# What to do
Your task is to repeat the entries below exactly and to leave their images out.

___ Exercise inputs

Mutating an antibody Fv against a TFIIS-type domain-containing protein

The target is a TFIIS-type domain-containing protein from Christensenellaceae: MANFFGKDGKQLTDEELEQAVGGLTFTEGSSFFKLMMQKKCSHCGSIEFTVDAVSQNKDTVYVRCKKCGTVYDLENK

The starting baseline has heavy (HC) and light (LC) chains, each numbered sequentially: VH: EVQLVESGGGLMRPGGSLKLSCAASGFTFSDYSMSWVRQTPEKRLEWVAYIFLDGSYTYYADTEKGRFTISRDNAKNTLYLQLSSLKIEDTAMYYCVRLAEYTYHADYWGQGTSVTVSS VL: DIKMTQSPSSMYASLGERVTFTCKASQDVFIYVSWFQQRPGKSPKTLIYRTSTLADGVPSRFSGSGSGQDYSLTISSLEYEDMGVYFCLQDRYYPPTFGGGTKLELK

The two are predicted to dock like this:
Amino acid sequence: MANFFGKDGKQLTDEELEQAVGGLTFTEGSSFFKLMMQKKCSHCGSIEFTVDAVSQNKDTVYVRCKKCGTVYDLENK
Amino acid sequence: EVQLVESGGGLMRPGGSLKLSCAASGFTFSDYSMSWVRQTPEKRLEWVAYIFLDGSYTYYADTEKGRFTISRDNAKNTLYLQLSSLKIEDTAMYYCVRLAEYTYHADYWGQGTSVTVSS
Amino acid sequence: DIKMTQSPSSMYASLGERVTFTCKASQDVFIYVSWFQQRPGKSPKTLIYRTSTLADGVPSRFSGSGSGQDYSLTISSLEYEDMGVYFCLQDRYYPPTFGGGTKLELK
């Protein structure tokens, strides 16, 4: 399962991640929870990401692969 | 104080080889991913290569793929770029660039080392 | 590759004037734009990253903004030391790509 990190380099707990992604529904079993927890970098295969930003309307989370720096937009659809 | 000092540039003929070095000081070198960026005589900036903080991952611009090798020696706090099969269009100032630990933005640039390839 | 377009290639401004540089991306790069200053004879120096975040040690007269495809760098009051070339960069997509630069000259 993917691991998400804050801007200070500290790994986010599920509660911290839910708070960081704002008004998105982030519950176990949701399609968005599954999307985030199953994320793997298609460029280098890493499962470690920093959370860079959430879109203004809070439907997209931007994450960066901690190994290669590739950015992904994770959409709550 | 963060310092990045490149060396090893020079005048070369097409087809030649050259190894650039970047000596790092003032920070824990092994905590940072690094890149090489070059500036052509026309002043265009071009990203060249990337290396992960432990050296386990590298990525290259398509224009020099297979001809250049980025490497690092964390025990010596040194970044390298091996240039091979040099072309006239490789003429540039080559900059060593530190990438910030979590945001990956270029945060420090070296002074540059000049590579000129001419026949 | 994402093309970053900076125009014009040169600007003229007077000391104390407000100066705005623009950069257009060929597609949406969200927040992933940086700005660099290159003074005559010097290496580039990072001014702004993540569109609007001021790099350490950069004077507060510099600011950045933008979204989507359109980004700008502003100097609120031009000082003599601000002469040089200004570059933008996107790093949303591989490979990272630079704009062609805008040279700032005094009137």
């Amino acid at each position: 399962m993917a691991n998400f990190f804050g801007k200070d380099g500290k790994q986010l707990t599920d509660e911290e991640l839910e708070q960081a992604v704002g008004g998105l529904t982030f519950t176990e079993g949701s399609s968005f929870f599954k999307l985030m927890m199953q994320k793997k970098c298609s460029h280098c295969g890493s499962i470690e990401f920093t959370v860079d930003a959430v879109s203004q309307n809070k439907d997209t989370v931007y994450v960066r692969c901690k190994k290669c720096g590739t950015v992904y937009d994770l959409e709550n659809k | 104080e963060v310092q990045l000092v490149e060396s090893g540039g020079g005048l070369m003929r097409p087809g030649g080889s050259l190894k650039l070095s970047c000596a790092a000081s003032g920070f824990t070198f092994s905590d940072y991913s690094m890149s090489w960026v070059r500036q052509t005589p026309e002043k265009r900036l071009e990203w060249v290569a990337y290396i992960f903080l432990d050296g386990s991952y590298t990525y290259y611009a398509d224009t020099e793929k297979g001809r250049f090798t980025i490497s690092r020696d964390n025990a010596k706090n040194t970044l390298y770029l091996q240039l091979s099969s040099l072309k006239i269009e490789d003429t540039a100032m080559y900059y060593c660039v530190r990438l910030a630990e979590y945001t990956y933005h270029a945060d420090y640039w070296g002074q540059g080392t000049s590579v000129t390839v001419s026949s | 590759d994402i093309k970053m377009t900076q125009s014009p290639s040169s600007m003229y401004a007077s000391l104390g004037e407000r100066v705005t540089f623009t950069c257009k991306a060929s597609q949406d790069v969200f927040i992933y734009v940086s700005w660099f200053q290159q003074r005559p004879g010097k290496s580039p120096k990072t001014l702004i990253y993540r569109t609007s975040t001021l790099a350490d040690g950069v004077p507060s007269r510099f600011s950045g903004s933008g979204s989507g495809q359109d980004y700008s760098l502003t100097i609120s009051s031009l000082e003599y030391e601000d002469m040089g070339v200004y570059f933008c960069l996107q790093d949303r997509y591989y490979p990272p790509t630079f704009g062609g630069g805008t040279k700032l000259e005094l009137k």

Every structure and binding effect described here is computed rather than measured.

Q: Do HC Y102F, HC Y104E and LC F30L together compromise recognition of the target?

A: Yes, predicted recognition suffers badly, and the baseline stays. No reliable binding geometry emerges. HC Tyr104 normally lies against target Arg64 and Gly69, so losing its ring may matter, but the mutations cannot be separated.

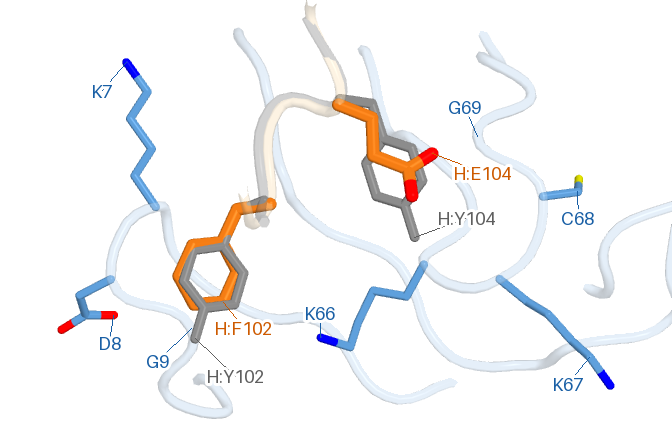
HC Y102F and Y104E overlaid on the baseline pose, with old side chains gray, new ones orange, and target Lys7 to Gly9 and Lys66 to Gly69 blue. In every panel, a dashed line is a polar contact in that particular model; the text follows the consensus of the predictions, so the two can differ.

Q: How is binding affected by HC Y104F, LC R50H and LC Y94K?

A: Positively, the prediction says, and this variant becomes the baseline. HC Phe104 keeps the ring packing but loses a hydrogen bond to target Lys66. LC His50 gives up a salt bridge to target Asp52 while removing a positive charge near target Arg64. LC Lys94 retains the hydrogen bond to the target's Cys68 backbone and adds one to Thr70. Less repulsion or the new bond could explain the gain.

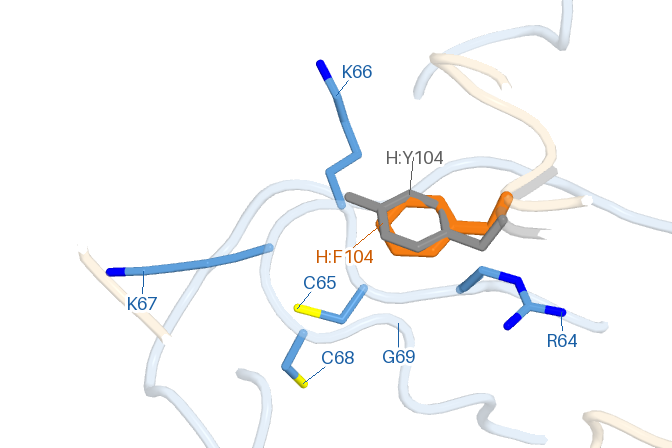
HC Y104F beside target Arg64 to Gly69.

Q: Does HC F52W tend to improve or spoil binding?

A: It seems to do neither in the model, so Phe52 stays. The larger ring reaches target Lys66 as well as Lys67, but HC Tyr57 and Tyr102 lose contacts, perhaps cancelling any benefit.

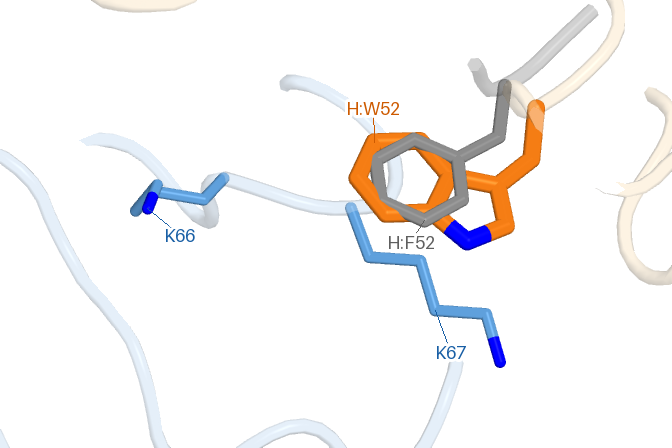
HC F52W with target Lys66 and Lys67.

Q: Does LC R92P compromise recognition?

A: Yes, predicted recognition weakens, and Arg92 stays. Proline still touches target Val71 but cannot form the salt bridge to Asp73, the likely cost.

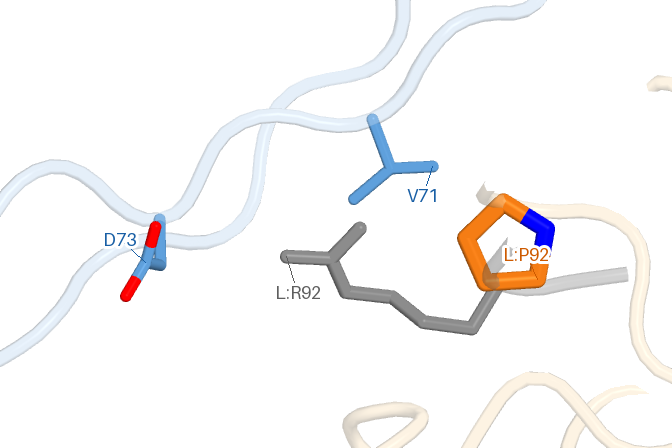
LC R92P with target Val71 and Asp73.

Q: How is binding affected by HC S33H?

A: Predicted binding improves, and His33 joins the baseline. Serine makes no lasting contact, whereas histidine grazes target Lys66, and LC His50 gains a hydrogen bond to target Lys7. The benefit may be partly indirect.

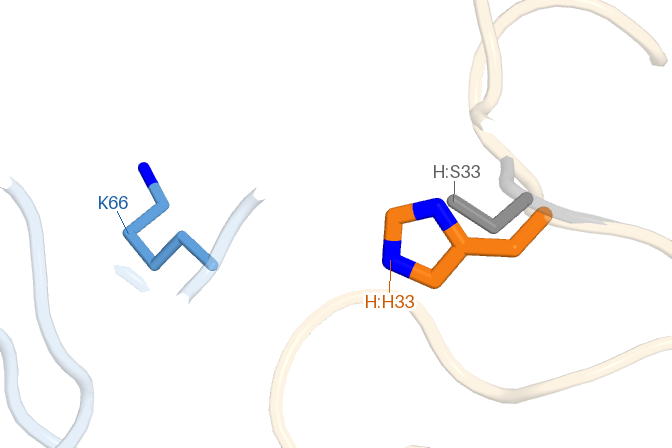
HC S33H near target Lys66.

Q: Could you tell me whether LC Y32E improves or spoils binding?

______

# Exercise answer
Mutating an antibody Fv against a TFIIS-type domain-containing protein

The target is a TFIIS-type domain-containing protein from Christensenellaceae: MANFFGKDGKQLTDEELEQAVGGLTFTEGSSFFKLMMQKKCSHCGSIEFTVDAVSQNKDTVYVRCKKCGTVYDLENK

The starting baseline has heavy (HC) and light (LC) chains, each numbered sequentially: VH: EVQLVESGGGLMRPGGSLKLSCAASGFTFSDYSMSWVRQTPEKRLEWVAYIFLDGSYTYYADTEKGRFTISRDNAKNTLYLQLSSLKIEDTAMYYCVRLAEYTYHADYWGQGTSVTVSS VL: DIKMTQSPSSMYASLGERVTFTCKASQDVFIYVSWFQQRPGKSPKTLIYRTSTLADGVPSRFSGSGSGQDYSLTISSLEYEDMGVYFCLQDRYYPPTFGGGTKLELK

The two are predicted to dock like this:
Amino acid sequence: MANFFGKDGKQLTDEELEQAVGGLTFTEGSSFFKLMMQKKCSHCGSIEFTVDAVSQNKDTVYVRCKKCGTVYDLENK
Amino acid sequence: EVQLVESGGGLMRPGGSLKLSCAASGFTFSDYSMSWVRQTPEKRLEWVAYIFLDGSYTYYADTEKGRFTISRDNAKNTLYLQLSSLKIEDTAMYYCVRLAEYTYHADYWGQGTSVTVSS
Amino acid sequence: DIKMTQSPSSMYASLGERVTFTCKASQDVFIYVSWFQQRPGKSPKTLIYRTSTLADGVPSRFSGSGSGQDYSLTISSLEYEDMGVYFCLQDRYYPPTFGGGTKLELK
């Protein structure tokens, strides 16, 4: 399962991640929870990401692969 | 104080080889991913290569793929770029660039080392 | 590759004037734009990253903004030391790509 990190380099707990992604529904079993927890970098295969930003309307989370720096937009659809 | 000092540039003929070095000081070198960026005589900036903080991952611009090798020696706090099969269009100032630990933005640039390839 | 377009290639401004540089991306790069200053004879120096975040040690007269495809760098009051070339960069997509630069000259 993917691991998400804050801007200070500290790994986010599920509660911290839910708070960081704002008004998105982030519950176990949701399609968005599954999307985030199953994320793997298609460029280098890493499962470690920093959370860079959430879109203004809070439907997209931007994450960066901690190994290669590739950015992904994770959409709550 | 963060310092990045490149060396090893020079005048070369097409087809030649050259190894650039970047000596790092003032920070824990092994905590940072690094890149090489070059500036052509026309002043265009071009990203060249990337290396992960432990050296386990590298990525290259398509224009020099297979001809250049980025490497690092964390025990010596040194970044390298091996240039091979040099072309006239490789003429540039080559900059060593530190990438910030979590945001990956270029945060420090070296002074540059000049590579000129001419026949 | 994402093309970053900076125009014009040169600007003229007077000391104390407000100066705005623009950069257009060929597609949406969200927040992933940086700005660099290159003074005559010097290496580039990072001014702004993540569109609007001021790099350490950069004077507060510099600011950045933008979204989507359109980004700008502003100097609120031009000082003599601000002469040089200004570059933008996107790093949303591989490979990272630079704009062609805008040279700032005094009137």
């Amino acid at each position: 399962m993917a691991n998400f990190f804050g801007k200070d380099g500290k790994q986010l707990t599920d509660e911290e991640l839910e708070q960081a992604v704002g008004g998105l529904t982030f519950t176990e079993g949701s399609s968005f929870f599954k999307l985030m927890m199953q994320k793997k970098c298609s460029h280098c295969g890493s499962i470690e990401f920093t959370v860079d930003a959430v879109s203004q309307n809070k439907d997209t989370v931007y994450v960066r692969c901690k190994k290669c720096g590739t950015v992904y937009d994770l959409e709550n659809k | 104080e963060v310092q990045l000092v490149e060396s090893g540039g020079g005048l070369m003929r097409p087809g030649g080889s050259l190894k650039l070095s970047c000596a790092a000081s003032g920070f824990t070198f092994s905590d940072y991913s690094m890149s090489w960026v070059r500036q052509t005589p026309e002043k265009r900036l071009e990203w060249v290569a990337y290396i992960f903080l432990d050296g386990s991952y590298t990525y290259y611009a398509d224009t020099e793929k297979g001809r250049f090798t980025i490497s690092r020696d964390n025990a010596k706090n040194t970044l390298y770029l091996q240039l091979s099969s040099l072309k006239i269009e490789d003429t540039a100032m080559y900059y060593c660039v530190r990438l910030a630990e979590y945001t990956y933005h270029a945060d420090y640039w070296g002074q540059g080392t000049s590579v000129t390839v001419s026949s | 590759d994402i093309k970053m377009t900076q125009s014009p290639s040169s600007m003229y401004a007077s000391l104390g004037e407000r100066v705005t540089f623009t950069c257009k991306a060929s597609q949406d790069v969200f927040i992933y734009v940086s700005w660099f200053q290159q003074r005559p004879g010097k290496s580039p120096k990072t001014l702004i990253y993540r569109t609007s975040t001021l790099a350490d040690g950069v004077p507060s007269r510099f600011s950045g903004s933008g979204s989507g495809q359109d980004y700008s760098l502003t100097i609120s009051s031009l000082e003599y030391e601000d002469m040089g070339v200004y570059f933008c960069l996107q790093d949303r997509y591989y490979p990272p790509t630079f704009g062609g630069g805008t040279k700032l000259e005094l009137k």

Every structure and binding effect described here is computed rather than measured.

Q: Do HC Y102F, HC Y104E and LC F30L together compromise recognition of the target?

A: Yes, predicted recognition suffers badly, and the baseline stays. No reliable binding geometry emerges. HC Tyr104 normally lies against target Arg64 and Gly69, so losing its ring may matter, but the mutations cannot be separated.

HC Y102F and Y104E overlaid on the baseline pose, with old side chains gray, new ones orange, and target Lys7 to Gly9 and Lys66 to Gly69 blue. In every panel, a dashed line is a polar contact in that particular model; the text follows the consensus of the predictions, so the two can differ.

Q: How is binding affected by HC Y104F, LC R50H and LC Y94K?

A: Positively, the prediction says, and this variant becomes the baseline. HC Phe104 keeps the ring packing but loses a hydrogen bond to target Lys66. LC His50 gives up a salt bridge to target Asp52 while removing a positive charge near target Arg64. LC Lys94 retains the hydrogen bond to the target's Cys68 backbone and adds one to Thr70. Less repulsion or the new bond could explain the gain.

HC Y104F beside target Arg64 to Gly69.

Q: Does HC F52W tend to improve or spoil binding?

A: It seems to do neither in the model, so Phe52 stays. The larger ring reaches target Lys66 as well as Lys67, but HC Tyr57 and Tyr102 lose contacts, perhaps cancelling any benefit.

HC F52W with target Lys66 and Lys67.

Q: Does LC R92P compromise recognition?

A: Yes, predicted recognition weakens, and Arg92 stays. Proline still touches target Val71 but cannot form the salt bridge to Asp73, the likely cost.

LC R92P with target Val71 and Asp73.

Q: How is binding affected by HC S33H?

A: Predicted binding improves, and His33 joins the baseline. Serine makes no lasting contact, whereas histidine grazes target Lys66, and LC His50 gains a hydrogen bond to target Lys7. The benefit may be partly indirect.

HC S33H near target Lys66.

Q: Could you tell me whether LC Y32E improves or spoils binding?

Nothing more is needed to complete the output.